··· EXERCISE MATERIAL ···
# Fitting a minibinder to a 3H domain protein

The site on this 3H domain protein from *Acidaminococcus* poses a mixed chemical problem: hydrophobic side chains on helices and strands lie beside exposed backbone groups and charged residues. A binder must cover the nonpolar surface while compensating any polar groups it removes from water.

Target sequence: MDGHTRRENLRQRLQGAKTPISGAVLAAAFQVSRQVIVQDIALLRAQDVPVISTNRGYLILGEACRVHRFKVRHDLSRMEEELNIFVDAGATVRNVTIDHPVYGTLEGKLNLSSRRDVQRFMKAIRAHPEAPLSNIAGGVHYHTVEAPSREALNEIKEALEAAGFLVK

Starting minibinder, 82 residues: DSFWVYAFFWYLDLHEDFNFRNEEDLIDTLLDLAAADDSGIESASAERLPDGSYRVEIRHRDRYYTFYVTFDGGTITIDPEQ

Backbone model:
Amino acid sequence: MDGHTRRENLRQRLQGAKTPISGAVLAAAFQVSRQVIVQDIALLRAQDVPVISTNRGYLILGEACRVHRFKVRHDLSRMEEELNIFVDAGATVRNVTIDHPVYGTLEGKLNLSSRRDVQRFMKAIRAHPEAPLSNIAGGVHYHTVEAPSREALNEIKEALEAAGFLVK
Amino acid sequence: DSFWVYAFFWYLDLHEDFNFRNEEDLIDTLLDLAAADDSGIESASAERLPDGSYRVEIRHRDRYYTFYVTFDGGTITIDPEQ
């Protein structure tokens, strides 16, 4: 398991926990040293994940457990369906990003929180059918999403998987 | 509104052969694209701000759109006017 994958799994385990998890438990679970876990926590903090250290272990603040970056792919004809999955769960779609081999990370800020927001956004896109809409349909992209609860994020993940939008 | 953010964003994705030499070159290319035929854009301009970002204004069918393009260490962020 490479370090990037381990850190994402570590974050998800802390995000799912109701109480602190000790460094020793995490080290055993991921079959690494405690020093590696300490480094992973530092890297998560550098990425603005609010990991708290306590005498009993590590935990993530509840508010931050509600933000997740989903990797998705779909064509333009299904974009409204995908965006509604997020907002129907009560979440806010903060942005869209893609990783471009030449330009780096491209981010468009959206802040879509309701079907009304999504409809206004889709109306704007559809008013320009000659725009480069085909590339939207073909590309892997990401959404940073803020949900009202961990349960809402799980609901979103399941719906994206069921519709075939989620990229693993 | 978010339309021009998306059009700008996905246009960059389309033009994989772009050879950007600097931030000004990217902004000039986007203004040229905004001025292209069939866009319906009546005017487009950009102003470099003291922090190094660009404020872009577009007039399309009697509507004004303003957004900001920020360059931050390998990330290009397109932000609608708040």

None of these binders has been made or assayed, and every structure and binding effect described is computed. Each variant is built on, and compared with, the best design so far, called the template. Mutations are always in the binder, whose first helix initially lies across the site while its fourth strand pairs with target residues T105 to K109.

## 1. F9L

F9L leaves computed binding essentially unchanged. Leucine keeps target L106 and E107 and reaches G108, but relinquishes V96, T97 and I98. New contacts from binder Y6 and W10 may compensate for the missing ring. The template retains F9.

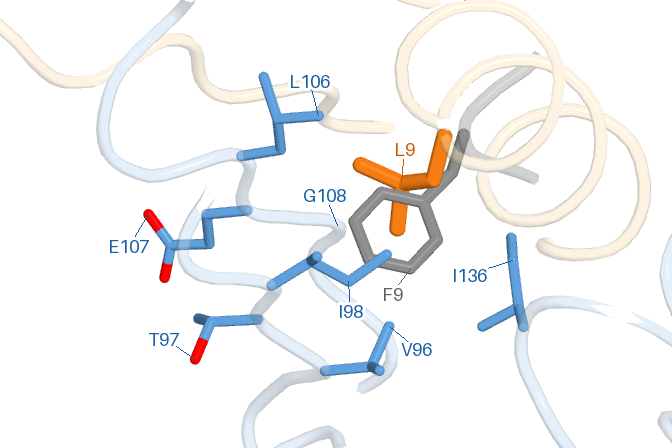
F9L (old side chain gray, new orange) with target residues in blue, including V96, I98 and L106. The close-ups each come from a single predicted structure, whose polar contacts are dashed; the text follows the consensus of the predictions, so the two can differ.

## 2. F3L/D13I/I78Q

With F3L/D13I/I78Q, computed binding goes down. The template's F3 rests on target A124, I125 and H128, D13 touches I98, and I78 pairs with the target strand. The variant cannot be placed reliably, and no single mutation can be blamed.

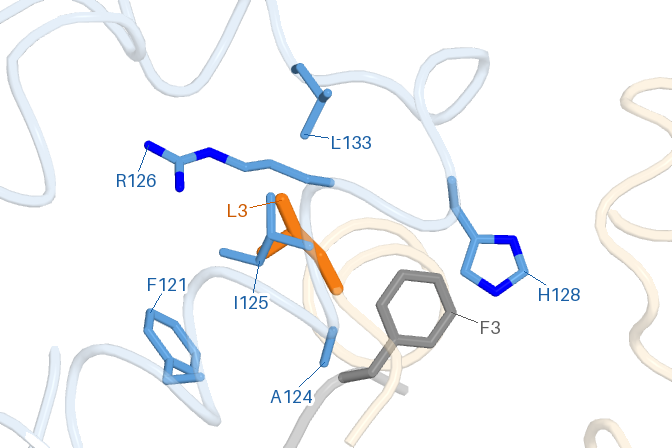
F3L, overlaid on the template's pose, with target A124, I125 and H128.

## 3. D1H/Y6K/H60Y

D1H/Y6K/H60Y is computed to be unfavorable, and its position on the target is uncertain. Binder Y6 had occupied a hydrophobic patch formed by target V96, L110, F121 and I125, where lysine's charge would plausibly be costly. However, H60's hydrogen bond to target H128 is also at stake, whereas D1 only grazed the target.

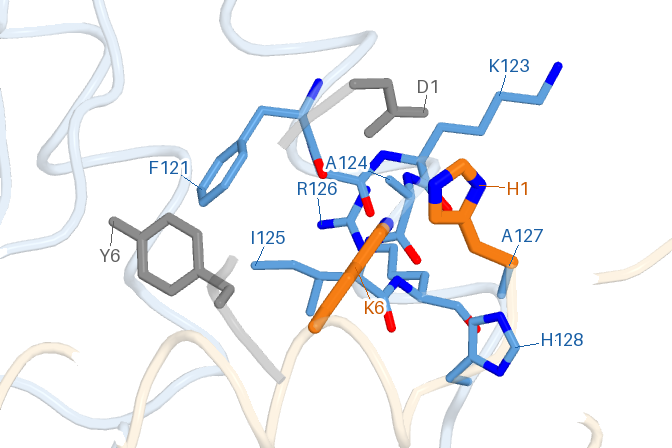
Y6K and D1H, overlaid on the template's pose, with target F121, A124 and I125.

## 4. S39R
···
- _WHAT YOU SHOULD DO_
The lines wanted are those from the one with "With F3L/D13I/I78Q, computed" to the end of the entries above, repeated exactly, both ends included. Leave out the pictures.

- _SOLUTION FOR THIS PROBLEM_
With F3L/D13I/I78Q, computed binding goes down. The template's F3 rests on target A124, I125 and H128, D13 touches I98, and I78 pairs with the target strand. The variant cannot be placed reliably, and no single mutation can be blamed.

F3L, overlaid on the template's pose, with target A124, I125 and H128.

## 3. D1H/Y6K/H60Y

D1H/Y6K/H60Y is computed to be unfavorable, and its position on the target is uncertain. Binder Y6 had occupied a hydrophobic patch formed by target V96, L110, F121 and I125, where lysine's charge would plausibly be costly. However, H60's hydrogen bond to target H128 is also at stake, whereas D1 only grazed the target.

Y6K and D1H, overlaid on the template's pose, with target F121, A124 and I125.

## 4. S39R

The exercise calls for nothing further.